How Dangote Refinery Exposed Nigeria’s Shipping Inadequacies


Checks by the Nigerian Tribune has revealed that no single Nigerian shipping company participated in the six crude oil delivery process that took place at the $19.5bn Dangote Petro-chemicals Refinery located in Lagos.

This is even as further findings revealed that Nigeria lost out due to the very large sizes of ships used in the delivery of crude oil products to the Dangote Refinery.

Speaking with the Nigerian Tribune in an exclusive interview at the weekend, the President of the Nigerian Chamber of Shipping (NCS), Mallam Aminu Umar explained that six different ships loaded crude products to the Dangote Refinery, with none owned or operating from Nigeria.

According to Mallam Aminu Umar, “There were two deliveries at the Dangote Refinery; the first was the test-running stage where Gas oil was brought in to flush and power the system; while the second stage was the Crude oil delivery stage where Crude oil products were brought in.

“My shipping company was one of the two companies that delivered the Gas oil that was used to flush and power the system at the Dangote Refinery. The Gas oil that we supplied was used in test-running and flushing the system at the Dangote Refinery. Our company was the only local shipping firm that participated in this process while the second company was an internationally owned shipping company.

“After the system was flushed, the refinery took delivery of six Crude oil products, but no Nigerian company participated in that stage. This is because currently, Nigeria does not have the kind of ships that were used to bring in Crude oil products to the Dangote Refinery.

“Six shipping companies brought in Crude oil products to the Dangote Refinery, and only one of them was from an African country; Angola to be precise. The other five were foreign shipping companies from outside Africa. No Nigerian currently has the size of vessels that were used to move Crude oil products to the Dangote Refinery. I am talking of vessels called Suez Max.

“A Suez Max is a type of vessel that can load a million barrel of Crude oil products which is equivalent to 150,000 deadweight vessels. As at today, there is no Nigerian that has a 150,000-deadweight vessel trading in crude oil.

“We were the only indigenous shipping company that participated in the first stage while there was no Nigerian company that participated in the second stage.”

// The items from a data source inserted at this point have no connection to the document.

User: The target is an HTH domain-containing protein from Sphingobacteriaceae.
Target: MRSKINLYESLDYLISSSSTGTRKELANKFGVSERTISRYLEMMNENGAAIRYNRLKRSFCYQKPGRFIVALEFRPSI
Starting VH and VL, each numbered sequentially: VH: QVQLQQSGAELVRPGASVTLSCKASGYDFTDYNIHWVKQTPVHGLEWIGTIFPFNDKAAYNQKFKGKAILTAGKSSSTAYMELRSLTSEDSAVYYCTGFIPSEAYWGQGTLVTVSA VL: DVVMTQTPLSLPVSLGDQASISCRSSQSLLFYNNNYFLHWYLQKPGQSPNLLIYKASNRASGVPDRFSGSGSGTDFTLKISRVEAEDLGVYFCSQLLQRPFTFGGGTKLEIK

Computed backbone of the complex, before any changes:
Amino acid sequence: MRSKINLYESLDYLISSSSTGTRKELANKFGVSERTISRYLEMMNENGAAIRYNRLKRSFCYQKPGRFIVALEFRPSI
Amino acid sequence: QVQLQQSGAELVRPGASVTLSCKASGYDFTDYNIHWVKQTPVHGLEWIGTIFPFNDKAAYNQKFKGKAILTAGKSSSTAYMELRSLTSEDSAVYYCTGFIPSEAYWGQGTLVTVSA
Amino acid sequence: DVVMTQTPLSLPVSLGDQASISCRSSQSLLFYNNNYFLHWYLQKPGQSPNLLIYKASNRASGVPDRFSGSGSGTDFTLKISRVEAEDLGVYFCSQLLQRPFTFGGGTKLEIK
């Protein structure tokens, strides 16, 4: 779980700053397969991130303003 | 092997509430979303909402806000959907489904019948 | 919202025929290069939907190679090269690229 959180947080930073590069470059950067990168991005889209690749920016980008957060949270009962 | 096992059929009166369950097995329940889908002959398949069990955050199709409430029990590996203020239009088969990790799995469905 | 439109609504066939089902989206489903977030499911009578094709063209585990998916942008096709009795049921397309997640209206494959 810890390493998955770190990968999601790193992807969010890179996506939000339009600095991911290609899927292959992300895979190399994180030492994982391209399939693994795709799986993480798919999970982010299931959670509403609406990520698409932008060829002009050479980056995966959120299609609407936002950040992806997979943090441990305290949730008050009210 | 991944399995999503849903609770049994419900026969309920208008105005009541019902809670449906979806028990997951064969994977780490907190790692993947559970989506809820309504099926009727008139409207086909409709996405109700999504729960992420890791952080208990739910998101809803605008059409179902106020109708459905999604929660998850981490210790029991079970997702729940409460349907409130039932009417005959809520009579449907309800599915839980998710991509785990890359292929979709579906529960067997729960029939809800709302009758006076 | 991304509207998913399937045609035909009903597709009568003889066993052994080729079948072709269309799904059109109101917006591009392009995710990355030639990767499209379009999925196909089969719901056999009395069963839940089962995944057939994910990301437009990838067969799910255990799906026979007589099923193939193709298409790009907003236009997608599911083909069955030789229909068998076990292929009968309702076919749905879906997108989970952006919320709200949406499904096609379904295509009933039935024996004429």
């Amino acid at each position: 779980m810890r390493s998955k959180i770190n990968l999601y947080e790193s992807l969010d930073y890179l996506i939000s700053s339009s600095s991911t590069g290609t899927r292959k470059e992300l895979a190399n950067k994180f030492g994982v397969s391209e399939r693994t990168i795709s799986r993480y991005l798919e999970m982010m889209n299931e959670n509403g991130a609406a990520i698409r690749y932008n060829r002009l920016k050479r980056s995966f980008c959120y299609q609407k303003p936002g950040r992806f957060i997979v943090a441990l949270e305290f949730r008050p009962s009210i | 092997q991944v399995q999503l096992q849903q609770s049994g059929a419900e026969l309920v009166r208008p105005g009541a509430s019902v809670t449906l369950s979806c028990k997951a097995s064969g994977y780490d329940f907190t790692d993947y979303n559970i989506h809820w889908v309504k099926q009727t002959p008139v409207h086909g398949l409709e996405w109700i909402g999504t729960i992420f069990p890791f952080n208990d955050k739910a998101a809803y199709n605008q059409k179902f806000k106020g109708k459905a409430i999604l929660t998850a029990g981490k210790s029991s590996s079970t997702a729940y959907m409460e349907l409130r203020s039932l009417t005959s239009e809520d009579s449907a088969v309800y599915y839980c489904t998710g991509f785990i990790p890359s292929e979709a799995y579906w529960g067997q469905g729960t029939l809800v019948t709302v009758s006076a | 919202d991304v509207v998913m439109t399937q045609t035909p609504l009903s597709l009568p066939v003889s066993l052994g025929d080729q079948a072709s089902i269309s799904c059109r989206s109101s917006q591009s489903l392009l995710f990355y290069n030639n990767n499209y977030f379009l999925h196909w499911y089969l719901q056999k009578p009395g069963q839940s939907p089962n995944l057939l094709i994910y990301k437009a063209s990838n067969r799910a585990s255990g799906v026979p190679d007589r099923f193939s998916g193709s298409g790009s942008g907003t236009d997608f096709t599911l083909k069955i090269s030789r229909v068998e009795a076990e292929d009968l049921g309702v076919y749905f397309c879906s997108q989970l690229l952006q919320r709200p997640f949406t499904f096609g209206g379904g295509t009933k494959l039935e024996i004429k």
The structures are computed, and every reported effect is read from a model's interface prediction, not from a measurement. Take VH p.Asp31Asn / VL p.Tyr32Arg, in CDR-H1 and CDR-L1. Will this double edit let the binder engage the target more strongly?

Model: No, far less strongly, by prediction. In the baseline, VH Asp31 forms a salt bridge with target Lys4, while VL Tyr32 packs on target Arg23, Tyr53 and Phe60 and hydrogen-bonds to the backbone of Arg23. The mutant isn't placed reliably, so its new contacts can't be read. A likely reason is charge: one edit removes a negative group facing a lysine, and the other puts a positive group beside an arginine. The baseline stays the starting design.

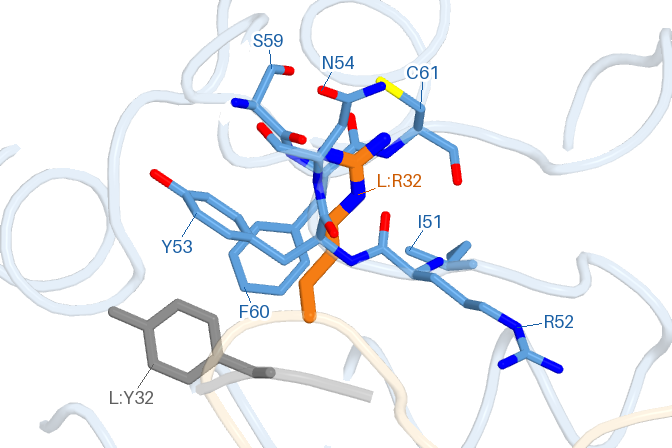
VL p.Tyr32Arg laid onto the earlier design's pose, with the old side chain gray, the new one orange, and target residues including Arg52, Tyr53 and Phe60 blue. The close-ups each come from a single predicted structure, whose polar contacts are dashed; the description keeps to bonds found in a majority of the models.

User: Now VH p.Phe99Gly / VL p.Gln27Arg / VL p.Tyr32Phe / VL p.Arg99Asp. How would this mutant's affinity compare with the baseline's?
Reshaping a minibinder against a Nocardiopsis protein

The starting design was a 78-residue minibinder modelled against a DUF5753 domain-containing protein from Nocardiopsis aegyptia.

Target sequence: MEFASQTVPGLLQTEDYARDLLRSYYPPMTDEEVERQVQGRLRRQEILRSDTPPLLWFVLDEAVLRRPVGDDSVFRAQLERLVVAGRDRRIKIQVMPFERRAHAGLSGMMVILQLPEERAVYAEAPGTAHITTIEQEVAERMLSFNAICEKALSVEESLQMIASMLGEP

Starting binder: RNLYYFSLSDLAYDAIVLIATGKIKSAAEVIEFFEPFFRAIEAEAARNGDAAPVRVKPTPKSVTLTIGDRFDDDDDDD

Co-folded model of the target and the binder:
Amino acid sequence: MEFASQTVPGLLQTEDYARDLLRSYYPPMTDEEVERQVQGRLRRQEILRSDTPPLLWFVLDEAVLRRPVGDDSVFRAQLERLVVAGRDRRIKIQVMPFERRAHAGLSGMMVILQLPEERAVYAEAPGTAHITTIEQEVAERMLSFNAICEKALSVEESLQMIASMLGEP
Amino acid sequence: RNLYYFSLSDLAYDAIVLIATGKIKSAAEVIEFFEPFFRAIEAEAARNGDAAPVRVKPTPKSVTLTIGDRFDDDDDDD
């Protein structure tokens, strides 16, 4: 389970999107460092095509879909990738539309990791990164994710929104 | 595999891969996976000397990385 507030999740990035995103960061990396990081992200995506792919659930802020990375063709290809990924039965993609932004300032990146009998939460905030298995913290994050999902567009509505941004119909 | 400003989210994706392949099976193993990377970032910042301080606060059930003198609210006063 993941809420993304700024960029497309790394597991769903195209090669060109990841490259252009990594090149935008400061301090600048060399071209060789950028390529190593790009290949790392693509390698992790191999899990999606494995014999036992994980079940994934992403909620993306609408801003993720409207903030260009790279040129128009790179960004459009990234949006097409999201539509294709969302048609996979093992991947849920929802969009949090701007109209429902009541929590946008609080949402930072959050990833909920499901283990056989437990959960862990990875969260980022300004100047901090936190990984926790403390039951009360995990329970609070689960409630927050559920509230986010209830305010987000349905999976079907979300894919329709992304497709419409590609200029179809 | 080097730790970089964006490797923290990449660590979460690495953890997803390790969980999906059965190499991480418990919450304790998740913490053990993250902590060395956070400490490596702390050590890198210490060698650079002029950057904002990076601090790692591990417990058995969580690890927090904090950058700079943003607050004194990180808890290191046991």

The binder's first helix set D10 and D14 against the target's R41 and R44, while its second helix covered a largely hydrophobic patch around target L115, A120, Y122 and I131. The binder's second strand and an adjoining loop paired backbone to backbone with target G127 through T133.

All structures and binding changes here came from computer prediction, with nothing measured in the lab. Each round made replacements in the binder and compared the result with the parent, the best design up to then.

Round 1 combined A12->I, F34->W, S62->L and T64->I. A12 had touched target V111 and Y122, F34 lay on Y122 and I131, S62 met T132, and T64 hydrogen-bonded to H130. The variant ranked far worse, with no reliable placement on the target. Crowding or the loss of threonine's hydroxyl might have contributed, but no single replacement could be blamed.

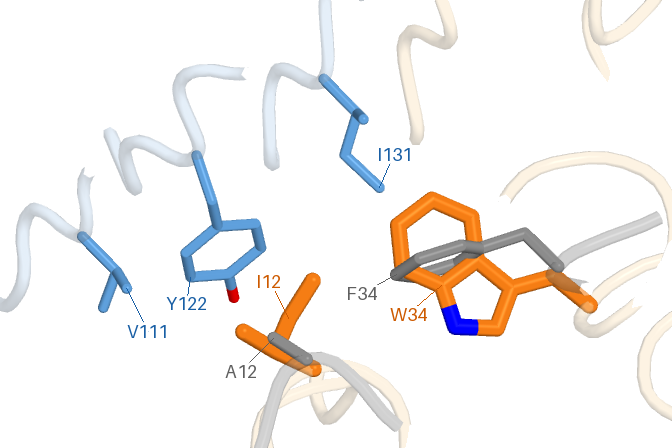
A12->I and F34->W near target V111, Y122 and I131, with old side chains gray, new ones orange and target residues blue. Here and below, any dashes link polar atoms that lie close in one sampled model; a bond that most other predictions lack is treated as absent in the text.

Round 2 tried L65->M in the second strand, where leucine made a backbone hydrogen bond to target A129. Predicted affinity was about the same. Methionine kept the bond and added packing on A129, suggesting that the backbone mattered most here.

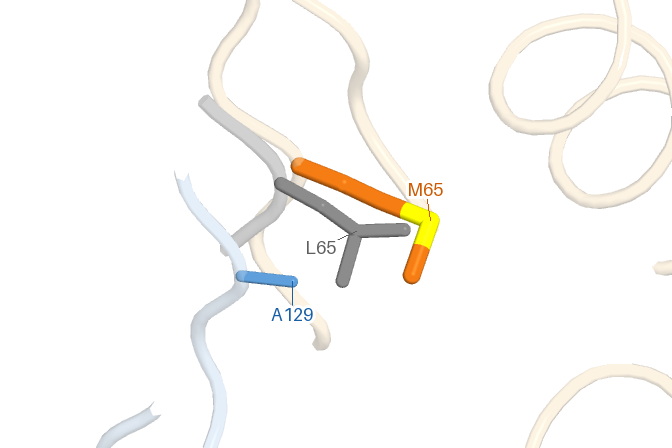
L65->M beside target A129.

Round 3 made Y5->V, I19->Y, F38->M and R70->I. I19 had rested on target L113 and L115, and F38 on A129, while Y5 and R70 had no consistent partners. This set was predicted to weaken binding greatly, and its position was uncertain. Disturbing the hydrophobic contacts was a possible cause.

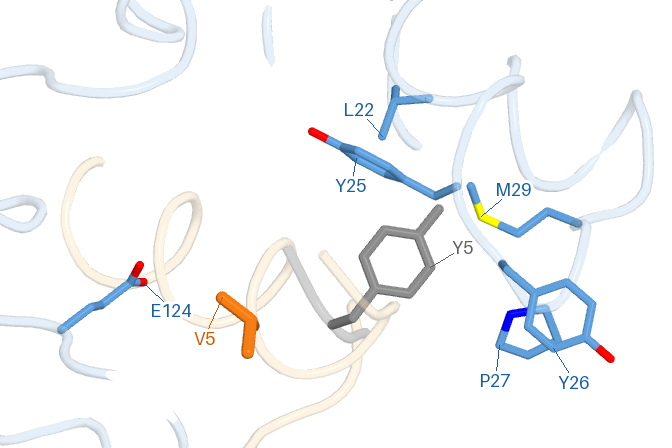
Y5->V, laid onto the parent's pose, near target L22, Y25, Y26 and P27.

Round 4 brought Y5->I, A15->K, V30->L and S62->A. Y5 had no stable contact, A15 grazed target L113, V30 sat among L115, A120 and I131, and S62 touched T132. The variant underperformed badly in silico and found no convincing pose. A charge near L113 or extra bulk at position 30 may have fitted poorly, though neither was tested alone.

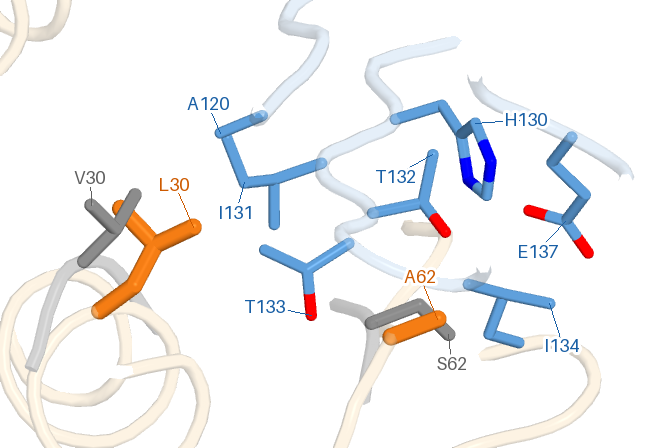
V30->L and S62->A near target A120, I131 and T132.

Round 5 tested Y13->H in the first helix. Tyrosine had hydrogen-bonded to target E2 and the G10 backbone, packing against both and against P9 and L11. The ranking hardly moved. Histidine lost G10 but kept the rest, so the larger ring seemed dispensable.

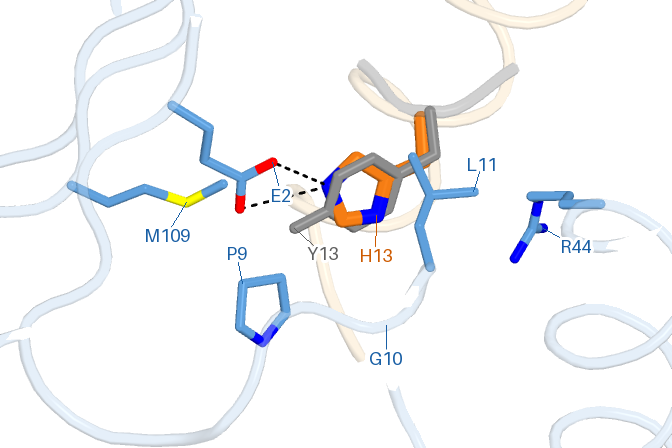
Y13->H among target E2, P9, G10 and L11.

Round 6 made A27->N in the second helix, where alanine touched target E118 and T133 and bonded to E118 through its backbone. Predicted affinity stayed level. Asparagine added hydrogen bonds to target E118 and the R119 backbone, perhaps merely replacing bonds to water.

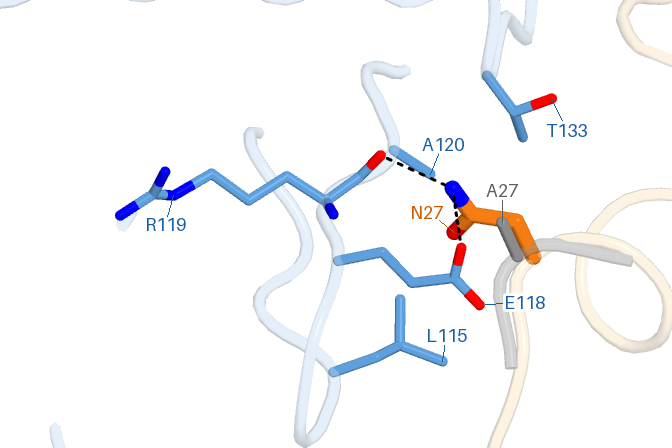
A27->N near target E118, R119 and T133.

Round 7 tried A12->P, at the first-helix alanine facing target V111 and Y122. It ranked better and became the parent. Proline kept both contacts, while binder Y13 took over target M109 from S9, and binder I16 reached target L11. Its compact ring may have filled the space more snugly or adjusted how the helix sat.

On expectations of indigenous participation in the evacuation of Crude oil products out of the Dangote Refinery, the NCS President expressed optimism that more local players should get involved when the Diesel and Aviation products being produced needs to be shipped out.

“Now that the refinery has started processing Crude oil products and Diesel alongside Aviation Fuel, products are expected to be ready anytime soon. We at the Chamber of Shipping expects more indigenous ship-owners and investors to get involved in the evacuation of these products out of the Dangote Refinery.

“We are very excited that this is happening at this time in Nigeria. We congratulate Alhaji Aliko Dangote for making this a reality. On the next stage of operations which will include the logistic chain of how crude oil products will be shipped out of the refinery, we expect local investors to be more involved.

“Nigerian ship owners should be very excited because this will open-up a lot of opportunities for local investors to invest and participate in. indigenous ship-owners should look forward to participating in the evacuation of finished products from the refinery.” The Chamber of Shipping President told the Nigerian Tribune exclusively in Lagos.

Recall that the $19.5bn Dangote Refinery took delivery of its sixth batch of one million Agbami barrels of crude oil products supplied by the Nigeria National Petroleum Corporation Limited (NNPCL) last Monday, to complete the scheduled six million barrels consignment delivered to the Lekki based refinery needed to commence operations.